Ponyo. Dir. Hayao Miyazaki. Toho. 2008.

‘What? She is captured by a boy? This is very bad. Is it already dead?’ yells Ponyo’s father Fujimoto when realising his precious daughter is being kept as a pet fish. The line raises an interesting question, does cinema represent animal domestication as kidnapping or an addition of family member? Hayao Miyazaki’s animated fantasy film Ponyo retells the modern childhood tale The Little Mermaid. The protagonist, Ponyo, is a goldfish princess with magical power who desires to escape the strict surveillance of her powerful sorcerer father and explore the world. Ponyo stays in three different habitats in the opening sequence, each with its distinctive nature. This article will explore Miyazaki’s representation and attitude to animal-domestication of different ways.

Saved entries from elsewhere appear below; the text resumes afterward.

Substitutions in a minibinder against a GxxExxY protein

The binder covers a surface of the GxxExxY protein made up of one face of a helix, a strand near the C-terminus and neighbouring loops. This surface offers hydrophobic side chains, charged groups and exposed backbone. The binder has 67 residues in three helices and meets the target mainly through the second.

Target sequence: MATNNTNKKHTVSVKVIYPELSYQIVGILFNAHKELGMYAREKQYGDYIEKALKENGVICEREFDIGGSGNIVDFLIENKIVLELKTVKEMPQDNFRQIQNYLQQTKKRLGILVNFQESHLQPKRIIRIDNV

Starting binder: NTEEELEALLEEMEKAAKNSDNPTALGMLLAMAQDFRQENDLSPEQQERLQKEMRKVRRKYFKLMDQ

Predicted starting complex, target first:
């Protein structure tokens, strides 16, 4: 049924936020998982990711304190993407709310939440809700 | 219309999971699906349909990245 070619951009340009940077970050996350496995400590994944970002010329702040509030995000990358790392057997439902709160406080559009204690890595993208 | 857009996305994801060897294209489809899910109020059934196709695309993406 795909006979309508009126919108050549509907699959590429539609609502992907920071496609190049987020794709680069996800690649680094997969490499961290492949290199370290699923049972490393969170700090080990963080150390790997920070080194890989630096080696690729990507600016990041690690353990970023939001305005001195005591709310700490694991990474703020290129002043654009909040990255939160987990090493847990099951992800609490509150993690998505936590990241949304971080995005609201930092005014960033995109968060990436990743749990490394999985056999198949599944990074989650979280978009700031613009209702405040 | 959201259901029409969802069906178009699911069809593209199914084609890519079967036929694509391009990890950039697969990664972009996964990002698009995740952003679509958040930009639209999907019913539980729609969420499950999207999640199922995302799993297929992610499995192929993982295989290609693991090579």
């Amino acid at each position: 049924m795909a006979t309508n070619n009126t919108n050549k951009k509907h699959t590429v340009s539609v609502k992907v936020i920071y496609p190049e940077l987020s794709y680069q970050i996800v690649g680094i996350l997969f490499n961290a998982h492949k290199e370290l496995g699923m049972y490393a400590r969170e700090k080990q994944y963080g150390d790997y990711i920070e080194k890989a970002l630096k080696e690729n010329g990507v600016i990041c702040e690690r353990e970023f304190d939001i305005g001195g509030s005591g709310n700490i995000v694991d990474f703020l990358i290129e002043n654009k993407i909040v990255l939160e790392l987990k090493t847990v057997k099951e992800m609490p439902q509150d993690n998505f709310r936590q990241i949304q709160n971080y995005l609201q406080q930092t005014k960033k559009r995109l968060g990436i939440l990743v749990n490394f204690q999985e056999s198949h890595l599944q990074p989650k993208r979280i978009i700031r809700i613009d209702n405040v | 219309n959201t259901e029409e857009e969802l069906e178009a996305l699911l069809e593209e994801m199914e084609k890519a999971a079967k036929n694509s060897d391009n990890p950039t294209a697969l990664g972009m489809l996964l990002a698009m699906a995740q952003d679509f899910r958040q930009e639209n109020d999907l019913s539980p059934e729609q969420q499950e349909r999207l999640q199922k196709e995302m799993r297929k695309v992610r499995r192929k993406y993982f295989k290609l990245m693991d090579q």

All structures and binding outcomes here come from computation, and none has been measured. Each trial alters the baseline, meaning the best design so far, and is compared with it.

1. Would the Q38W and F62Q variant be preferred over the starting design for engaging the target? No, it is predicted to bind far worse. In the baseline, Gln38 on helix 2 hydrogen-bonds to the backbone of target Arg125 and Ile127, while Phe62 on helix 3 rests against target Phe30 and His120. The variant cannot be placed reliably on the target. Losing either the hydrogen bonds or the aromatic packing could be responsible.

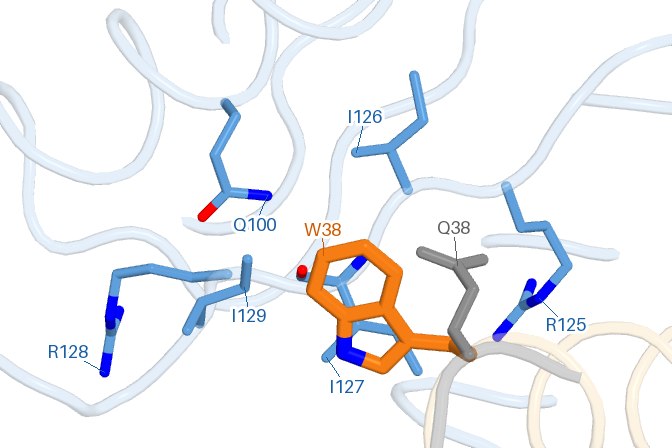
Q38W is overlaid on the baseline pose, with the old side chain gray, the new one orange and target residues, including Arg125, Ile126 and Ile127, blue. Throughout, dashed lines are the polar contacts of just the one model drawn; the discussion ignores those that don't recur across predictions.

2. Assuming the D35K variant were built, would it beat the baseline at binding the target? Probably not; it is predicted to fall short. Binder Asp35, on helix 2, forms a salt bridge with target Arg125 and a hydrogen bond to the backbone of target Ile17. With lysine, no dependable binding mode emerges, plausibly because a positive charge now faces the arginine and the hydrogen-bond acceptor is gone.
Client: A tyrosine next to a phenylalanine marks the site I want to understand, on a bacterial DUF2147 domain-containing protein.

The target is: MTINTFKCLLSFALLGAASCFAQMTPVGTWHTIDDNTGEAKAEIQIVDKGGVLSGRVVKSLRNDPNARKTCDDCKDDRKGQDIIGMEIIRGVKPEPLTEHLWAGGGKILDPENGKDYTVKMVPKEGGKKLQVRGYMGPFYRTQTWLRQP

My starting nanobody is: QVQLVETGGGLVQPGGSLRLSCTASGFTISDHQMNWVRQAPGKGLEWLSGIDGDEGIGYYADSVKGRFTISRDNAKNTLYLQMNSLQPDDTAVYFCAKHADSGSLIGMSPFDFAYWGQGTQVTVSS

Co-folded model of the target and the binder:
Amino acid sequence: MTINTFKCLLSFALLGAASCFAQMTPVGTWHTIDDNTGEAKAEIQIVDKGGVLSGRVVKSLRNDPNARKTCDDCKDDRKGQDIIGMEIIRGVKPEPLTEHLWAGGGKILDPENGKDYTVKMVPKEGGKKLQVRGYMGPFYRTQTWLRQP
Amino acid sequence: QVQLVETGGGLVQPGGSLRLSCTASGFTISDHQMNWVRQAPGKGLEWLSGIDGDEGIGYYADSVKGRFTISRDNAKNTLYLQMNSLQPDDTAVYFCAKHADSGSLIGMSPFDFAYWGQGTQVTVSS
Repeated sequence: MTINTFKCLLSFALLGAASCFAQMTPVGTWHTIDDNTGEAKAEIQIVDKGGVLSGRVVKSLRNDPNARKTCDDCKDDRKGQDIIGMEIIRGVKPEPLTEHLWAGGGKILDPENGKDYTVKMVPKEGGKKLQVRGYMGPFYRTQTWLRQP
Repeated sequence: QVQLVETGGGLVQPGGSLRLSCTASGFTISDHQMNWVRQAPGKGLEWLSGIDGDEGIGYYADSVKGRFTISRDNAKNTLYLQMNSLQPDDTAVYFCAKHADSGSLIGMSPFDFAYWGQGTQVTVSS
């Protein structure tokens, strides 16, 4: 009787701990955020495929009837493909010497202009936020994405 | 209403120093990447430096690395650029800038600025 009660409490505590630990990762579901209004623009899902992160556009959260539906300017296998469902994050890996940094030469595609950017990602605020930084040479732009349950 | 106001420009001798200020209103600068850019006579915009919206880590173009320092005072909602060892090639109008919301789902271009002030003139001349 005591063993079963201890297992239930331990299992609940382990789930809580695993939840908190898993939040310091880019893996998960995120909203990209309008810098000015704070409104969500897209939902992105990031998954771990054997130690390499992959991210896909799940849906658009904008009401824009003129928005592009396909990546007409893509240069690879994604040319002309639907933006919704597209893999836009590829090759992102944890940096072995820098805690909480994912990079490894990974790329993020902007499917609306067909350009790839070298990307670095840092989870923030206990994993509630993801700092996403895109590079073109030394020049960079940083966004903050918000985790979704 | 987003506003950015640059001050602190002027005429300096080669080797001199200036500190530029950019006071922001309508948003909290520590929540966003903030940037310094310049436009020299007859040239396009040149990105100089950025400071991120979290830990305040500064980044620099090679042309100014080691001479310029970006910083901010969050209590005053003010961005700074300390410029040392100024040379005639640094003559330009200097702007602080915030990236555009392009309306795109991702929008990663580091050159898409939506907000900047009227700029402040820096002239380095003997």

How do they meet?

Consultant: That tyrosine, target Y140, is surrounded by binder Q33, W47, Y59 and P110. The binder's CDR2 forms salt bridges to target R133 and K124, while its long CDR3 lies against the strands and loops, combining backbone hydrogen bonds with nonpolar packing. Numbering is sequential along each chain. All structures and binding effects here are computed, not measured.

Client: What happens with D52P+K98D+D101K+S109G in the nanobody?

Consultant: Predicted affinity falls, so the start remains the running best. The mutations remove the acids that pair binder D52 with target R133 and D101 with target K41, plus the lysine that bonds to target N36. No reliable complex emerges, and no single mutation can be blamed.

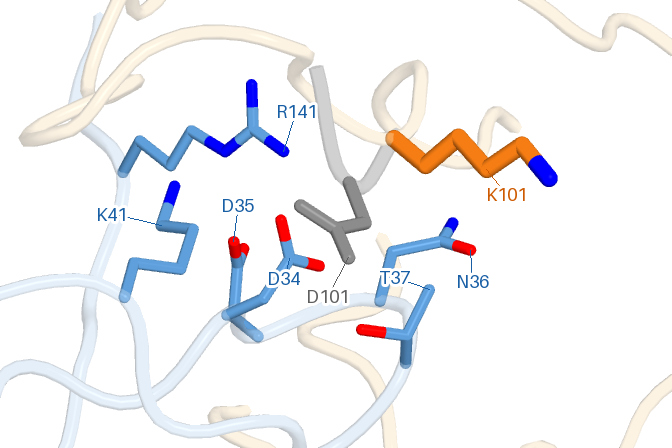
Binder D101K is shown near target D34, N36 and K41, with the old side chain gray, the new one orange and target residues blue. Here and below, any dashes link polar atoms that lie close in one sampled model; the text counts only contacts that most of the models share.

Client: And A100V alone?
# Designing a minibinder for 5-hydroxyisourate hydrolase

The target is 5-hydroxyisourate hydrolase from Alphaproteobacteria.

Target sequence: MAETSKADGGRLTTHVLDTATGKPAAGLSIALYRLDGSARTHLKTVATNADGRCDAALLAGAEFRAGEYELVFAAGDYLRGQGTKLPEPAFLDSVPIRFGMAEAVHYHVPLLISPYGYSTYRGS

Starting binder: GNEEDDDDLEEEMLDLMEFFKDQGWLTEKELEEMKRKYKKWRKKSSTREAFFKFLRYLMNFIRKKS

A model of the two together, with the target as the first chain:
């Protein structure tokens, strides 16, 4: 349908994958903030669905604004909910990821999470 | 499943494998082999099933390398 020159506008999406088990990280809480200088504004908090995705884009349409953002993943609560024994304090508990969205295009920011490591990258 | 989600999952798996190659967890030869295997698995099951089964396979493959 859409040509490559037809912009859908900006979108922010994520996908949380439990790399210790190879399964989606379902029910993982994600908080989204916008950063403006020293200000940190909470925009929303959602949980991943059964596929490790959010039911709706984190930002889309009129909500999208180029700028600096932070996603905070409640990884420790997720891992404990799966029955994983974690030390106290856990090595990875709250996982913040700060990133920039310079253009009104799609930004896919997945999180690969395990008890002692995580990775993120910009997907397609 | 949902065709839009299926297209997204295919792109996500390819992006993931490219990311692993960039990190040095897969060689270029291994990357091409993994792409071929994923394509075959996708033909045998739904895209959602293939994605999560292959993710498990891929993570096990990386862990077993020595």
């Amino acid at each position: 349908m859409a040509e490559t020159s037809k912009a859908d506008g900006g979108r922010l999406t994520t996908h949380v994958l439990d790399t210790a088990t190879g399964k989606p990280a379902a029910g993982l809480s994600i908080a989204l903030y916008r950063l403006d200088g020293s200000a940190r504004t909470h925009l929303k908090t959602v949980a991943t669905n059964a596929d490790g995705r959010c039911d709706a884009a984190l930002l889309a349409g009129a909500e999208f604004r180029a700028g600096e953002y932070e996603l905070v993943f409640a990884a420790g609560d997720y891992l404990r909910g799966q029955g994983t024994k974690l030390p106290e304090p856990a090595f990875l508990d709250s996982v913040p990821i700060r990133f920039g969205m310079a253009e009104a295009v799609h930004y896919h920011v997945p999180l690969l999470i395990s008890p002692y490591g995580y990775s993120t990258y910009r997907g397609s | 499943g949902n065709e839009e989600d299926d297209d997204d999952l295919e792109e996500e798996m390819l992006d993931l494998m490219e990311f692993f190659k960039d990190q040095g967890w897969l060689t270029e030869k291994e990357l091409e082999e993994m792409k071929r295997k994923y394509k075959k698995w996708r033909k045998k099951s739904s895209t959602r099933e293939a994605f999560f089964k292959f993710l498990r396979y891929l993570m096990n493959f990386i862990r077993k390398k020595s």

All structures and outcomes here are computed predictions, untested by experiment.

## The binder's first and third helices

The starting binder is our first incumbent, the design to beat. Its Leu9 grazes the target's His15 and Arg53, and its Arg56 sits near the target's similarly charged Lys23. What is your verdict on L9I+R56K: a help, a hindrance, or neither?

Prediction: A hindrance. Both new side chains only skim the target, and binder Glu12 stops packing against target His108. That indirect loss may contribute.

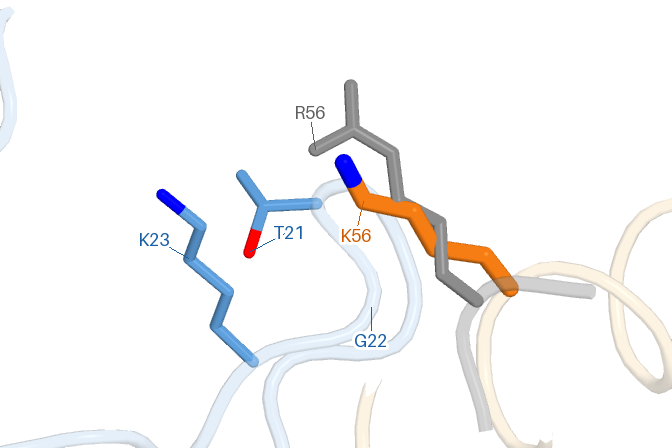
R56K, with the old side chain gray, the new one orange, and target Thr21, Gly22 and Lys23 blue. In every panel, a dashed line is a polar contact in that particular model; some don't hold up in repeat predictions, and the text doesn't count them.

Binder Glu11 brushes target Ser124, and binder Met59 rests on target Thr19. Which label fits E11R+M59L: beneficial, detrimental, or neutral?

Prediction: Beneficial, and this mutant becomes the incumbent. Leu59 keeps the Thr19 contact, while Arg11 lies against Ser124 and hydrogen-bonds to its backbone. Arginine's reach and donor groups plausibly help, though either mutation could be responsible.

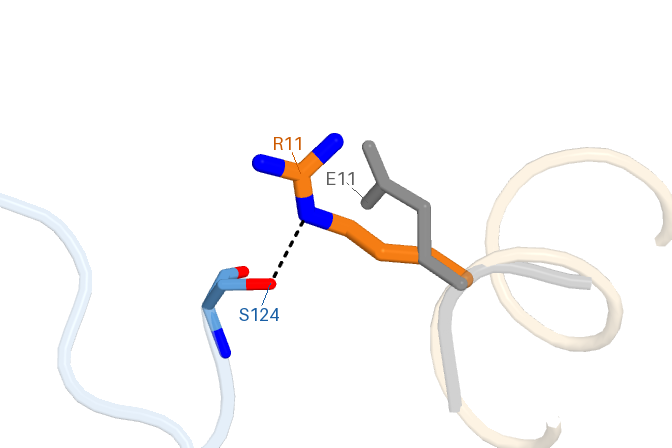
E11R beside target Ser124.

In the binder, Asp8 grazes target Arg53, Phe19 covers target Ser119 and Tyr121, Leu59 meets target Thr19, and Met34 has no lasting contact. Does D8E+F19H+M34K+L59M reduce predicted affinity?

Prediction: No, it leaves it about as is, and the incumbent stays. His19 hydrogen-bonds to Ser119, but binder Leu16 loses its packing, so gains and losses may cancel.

At the beginning, Ponyo chooses a friendly jellyfish from deep sea as her first residence. A wide panning shot is used to show the majestic ocean as an establishing shot, it is one of the few shots that contains all natural mise-en-scene in the film. At the same time, a soft and slow non-diegetic opera music of a female mezzo-soprano voice is heard, which effectively connotes to the voice of the Mother Nature. The all-natural habitat serves as a big contrast to the one that Ponyo will later face, from the colour scheme, the texture of the mise-en-scene to the peaceful music, the distinctness of the scene successfully created an otherness in the film. The almost excessive cleanness and comfort of the frame also amplifies the upcoming revolt in comparison. The scene fades out and slowly the music is silenced, the audience is prepared for a shift of mood.

Ponyo on jellyfish and in glass jar

(Fig. 1. A jellyfish protects and transports Ponyo) (Fig. 2. A glass jar entraps Ponyo)

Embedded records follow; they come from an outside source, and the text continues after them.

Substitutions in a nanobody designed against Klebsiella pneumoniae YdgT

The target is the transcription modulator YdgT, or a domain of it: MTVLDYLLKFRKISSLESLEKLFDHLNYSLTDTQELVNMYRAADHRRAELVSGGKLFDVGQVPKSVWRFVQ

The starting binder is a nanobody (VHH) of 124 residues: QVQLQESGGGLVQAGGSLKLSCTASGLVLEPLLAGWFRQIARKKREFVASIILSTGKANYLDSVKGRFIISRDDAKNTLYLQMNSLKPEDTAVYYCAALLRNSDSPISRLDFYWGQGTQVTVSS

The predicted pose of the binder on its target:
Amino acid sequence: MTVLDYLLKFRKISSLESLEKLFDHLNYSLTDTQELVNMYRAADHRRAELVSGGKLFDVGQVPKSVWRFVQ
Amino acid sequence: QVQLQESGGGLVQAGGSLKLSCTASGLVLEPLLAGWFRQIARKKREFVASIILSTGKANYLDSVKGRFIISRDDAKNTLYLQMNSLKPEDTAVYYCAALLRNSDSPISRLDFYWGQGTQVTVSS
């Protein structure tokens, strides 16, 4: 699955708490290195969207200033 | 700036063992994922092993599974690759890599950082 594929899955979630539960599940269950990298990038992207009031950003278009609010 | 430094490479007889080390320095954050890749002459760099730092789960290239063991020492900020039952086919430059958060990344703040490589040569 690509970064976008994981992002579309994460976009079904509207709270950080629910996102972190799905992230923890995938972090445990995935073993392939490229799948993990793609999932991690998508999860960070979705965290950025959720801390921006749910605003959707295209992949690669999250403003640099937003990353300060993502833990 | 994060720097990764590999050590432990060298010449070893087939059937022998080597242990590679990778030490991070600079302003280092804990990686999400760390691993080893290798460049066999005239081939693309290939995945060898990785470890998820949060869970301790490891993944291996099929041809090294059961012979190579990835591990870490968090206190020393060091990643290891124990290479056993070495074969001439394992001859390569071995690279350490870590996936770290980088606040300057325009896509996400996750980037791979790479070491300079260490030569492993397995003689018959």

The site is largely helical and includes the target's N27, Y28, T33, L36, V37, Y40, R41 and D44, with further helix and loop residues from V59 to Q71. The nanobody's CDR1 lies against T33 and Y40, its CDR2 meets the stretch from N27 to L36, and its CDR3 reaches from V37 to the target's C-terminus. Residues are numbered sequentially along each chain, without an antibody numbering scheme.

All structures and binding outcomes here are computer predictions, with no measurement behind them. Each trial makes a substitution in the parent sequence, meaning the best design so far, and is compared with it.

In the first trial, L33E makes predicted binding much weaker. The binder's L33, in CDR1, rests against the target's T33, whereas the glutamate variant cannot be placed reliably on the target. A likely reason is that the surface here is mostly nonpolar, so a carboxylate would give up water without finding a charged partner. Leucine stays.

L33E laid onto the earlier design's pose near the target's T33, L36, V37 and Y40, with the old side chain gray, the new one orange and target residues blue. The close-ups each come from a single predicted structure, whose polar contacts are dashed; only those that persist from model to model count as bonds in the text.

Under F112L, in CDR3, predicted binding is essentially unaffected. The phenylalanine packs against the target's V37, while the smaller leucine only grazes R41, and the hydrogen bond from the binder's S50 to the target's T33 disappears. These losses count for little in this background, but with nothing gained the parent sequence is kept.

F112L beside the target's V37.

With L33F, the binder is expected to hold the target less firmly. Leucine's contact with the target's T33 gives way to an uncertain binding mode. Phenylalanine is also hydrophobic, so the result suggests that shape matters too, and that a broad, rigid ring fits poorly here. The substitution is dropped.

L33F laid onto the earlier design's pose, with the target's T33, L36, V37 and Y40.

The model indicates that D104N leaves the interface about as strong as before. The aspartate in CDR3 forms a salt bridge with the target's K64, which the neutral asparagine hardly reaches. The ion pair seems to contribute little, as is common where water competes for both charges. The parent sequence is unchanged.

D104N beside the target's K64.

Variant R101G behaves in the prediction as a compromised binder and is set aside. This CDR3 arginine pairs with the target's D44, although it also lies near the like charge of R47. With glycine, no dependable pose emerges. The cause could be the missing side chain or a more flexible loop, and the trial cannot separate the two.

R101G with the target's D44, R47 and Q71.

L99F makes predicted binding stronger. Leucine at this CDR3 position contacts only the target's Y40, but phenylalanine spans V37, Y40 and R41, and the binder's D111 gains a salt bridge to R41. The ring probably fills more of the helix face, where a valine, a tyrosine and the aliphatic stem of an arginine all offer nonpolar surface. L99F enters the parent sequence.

Amidst the huge amount of trash under the trawler, Ponyo gets trapped in a glass jar within seconds. It is a significant moment as this is the first encounter between Ponyo and a man-made object, which has now forced onto her and becomes her new habitat. The glass jar embodies the human’s violent restraint of animals under coercive domestication. We can note the position of Ponyo, shot length and the appearance of the glass jar in this frame all resemble the previous frame with the transparent jellyfish. (Fig. 1. and Fig. 2.) The similar frame compositions bring irony to the completely opposite situations and environments. Although Ponyo is pictured consistently, the colour palette of the background behind her is a lot muddier and grimmer, indicating Ponyo’s hopelessness in the plight. Using visual repetition, Miyazaki makes ecocriticism by efficiently drawing to the natural and artificial nature of the settlements. Supposedly the well-designed glass jar is a sturdy and protective container in the human world, the sequence however shows us that the artificial and industrial practices can prove stifling and murderous to the nature, and that the natural state is soft and most protective to animals. 

Ponyo in a bucket

 (Fig. 3 Ponyo in the green bucket.) (Fig. 4 Soskei puts Ponyo in the Bucket under a tap)   

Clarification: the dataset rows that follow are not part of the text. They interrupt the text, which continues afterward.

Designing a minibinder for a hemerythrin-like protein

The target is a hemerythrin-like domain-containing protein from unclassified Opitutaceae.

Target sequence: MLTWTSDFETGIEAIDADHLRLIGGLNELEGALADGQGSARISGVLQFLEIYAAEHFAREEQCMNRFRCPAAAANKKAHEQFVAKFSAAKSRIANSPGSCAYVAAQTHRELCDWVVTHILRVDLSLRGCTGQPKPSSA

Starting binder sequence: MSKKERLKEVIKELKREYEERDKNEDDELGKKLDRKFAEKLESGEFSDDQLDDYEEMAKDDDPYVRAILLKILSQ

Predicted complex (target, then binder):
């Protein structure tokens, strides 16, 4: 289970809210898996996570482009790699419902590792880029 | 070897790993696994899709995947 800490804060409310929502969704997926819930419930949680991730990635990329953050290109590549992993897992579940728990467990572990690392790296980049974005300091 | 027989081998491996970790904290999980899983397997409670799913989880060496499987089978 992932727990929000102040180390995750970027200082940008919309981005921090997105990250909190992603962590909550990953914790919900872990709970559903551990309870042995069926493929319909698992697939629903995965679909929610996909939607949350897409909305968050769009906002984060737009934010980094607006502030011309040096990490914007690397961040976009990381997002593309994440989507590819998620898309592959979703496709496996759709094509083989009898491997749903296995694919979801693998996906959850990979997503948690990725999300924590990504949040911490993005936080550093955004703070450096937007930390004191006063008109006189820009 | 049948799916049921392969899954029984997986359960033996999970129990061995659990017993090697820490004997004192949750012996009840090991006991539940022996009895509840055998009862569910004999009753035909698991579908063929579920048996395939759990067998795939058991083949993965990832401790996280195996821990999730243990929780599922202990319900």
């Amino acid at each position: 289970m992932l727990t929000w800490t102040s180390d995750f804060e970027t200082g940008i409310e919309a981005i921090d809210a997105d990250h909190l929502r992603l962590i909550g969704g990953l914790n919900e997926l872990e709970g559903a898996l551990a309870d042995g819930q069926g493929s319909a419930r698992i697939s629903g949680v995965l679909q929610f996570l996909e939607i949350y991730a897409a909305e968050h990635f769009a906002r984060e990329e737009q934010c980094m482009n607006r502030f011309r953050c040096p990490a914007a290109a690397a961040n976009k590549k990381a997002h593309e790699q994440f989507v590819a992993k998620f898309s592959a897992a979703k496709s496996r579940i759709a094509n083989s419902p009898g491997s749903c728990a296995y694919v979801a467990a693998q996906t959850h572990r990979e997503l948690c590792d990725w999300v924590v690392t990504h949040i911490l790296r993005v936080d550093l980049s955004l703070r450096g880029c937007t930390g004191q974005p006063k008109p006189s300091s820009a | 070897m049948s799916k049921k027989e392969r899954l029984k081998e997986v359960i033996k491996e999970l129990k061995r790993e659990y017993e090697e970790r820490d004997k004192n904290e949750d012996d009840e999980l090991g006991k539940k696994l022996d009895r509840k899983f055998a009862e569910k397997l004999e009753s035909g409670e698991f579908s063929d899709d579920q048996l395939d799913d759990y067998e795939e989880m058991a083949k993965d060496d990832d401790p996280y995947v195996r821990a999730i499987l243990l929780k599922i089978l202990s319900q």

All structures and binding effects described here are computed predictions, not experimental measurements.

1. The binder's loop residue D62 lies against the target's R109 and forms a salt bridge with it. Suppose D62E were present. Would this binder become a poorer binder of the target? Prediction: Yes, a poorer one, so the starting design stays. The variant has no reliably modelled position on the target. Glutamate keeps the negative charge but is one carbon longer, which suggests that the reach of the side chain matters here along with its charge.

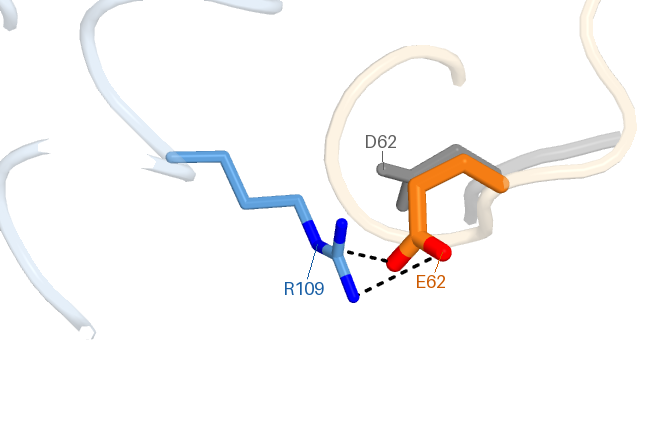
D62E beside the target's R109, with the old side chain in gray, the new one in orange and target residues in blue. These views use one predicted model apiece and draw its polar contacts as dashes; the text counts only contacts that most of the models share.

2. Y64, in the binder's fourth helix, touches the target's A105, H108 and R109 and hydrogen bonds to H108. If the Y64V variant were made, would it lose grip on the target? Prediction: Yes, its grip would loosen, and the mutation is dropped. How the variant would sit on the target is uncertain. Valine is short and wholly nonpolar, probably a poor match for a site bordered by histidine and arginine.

Ponyo is eventually saved and freed from the glass jar by Soskei, who settles her with tap water in the third container in the sequence– the green bucket. (Fig. 3. Fig. 4.) Soskei makes a clear act of domesticating Ponyo with his personal object instead of putting her back in the sea. By doing so, he intends to offer her a home and therefore domesticates her. Despite the fact that the arrangement is completely artificial and isolated from her homeland, she swims at ease in the bucket and delightful music begins in the background. The frame captures her most cheerful expression with an extreme close up in Soskei’s subjective angle, shooting directly at her face. The green colour gives an amiable feeling to the scene as it universally symbolises life, nature and safety. Miyazaki strangely presents the green bucket as the most ideal habitation Ponyo can have, whereas in fact the living space is extremely limited comparing to the ocean, the freshwater also makes an unideal living condition. Ponyo, however, desires to live in the little bucket and never go back to the sea to her dear sisters. She also immediately forgets the horror caused by human trawlers moments ago.

The condition attributing to the two distinctly different animal-domestication scenes is that Ponyo has given a voice and treated much more like a human in the bucket. She interacts with Soskei both verbally and physically, the camerawork also allows her to be expressive of her emotions. During the first domestication in the glass jar, she has no voice because she literally cannot make a sound in the air tight container. Miyazaki’s representation of Ponyo suggests that if given a voice, animals are human-loving creatures and the domestication can be much desired and welcomed, and thus this form of domestication is seen as an addition of family members instead of a kidnapping crime.